Find every line in the records below that holds the word "with", and copy it out.

** Opening RECORD EXCERPTS block **

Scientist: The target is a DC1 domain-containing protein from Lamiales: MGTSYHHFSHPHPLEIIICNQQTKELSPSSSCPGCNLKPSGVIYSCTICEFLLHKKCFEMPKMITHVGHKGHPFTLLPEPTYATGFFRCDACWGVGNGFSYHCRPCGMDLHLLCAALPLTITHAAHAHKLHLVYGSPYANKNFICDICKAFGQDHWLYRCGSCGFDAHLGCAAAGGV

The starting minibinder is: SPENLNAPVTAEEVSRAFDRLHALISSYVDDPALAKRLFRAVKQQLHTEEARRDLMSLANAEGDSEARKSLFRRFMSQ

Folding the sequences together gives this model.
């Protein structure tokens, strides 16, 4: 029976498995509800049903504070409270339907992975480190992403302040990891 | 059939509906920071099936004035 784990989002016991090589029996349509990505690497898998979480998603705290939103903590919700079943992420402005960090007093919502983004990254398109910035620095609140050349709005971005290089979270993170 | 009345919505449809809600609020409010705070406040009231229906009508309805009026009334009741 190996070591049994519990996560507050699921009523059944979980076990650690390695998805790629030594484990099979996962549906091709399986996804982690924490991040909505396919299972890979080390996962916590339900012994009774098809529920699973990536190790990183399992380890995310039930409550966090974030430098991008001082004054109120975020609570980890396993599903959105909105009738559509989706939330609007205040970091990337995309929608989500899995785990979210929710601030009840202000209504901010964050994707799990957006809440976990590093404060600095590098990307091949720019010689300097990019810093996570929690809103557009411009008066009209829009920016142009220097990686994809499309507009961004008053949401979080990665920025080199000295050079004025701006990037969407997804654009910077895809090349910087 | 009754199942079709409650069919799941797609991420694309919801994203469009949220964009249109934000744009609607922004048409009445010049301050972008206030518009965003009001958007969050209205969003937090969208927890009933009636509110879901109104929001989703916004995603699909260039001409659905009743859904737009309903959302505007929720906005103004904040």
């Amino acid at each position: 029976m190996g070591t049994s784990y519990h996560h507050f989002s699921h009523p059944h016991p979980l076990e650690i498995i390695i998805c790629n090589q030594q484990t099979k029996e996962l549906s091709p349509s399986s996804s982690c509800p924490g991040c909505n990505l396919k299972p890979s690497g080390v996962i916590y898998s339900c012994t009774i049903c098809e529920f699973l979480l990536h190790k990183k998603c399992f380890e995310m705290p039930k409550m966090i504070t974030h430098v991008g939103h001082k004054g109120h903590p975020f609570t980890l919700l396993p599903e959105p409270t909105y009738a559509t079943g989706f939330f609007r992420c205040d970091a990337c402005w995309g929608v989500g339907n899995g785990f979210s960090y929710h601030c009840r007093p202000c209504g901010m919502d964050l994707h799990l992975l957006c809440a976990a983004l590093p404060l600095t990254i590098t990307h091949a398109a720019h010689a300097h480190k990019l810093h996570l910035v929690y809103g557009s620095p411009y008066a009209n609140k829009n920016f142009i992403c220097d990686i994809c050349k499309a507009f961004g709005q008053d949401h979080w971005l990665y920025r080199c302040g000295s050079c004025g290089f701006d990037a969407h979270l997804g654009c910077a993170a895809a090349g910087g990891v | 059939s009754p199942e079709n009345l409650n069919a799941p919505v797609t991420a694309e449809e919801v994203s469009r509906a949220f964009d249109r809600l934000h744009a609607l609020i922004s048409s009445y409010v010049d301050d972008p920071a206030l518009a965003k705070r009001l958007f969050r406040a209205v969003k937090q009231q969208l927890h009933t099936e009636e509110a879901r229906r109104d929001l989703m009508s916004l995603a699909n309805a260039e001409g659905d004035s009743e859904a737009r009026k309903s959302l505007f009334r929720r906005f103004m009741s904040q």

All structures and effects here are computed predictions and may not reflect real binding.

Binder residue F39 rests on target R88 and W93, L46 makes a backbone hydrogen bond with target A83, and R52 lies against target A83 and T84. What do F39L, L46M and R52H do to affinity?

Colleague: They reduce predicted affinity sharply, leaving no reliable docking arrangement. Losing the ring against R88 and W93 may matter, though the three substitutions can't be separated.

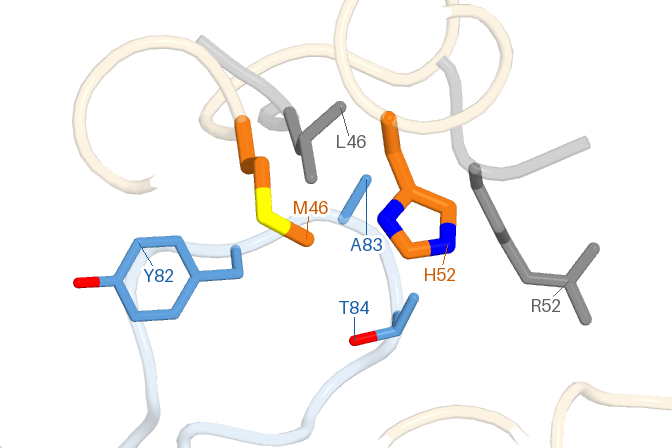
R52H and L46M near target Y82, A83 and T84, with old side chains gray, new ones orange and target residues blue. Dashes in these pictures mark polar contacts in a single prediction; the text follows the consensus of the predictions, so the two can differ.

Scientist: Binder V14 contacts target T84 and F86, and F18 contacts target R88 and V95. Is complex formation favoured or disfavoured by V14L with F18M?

** Closing RECORD EXCERPTS block **

» RESPONSE TO THE EXERCISE
Binder residue F39 rests on target R88 and W93, L46 makes a backbone hydrogen bond with target A83, and R52 lies against target A83 and T84. What do F39L, L46M and R52H do to affinity?
R52H and L46M near target Y82, A83 and T84, with old side chains gray, new ones orange and target residues blue. Dashes in these pictures mark polar contacts in a single prediction; the text follows the consensus of the predictions, so the two can differ.
Scientist: Binder V14 contacts target T84 and F86, and F18 contacts target R88 and V95. Is complex formation favoured or disfavoured by V14L with F18M?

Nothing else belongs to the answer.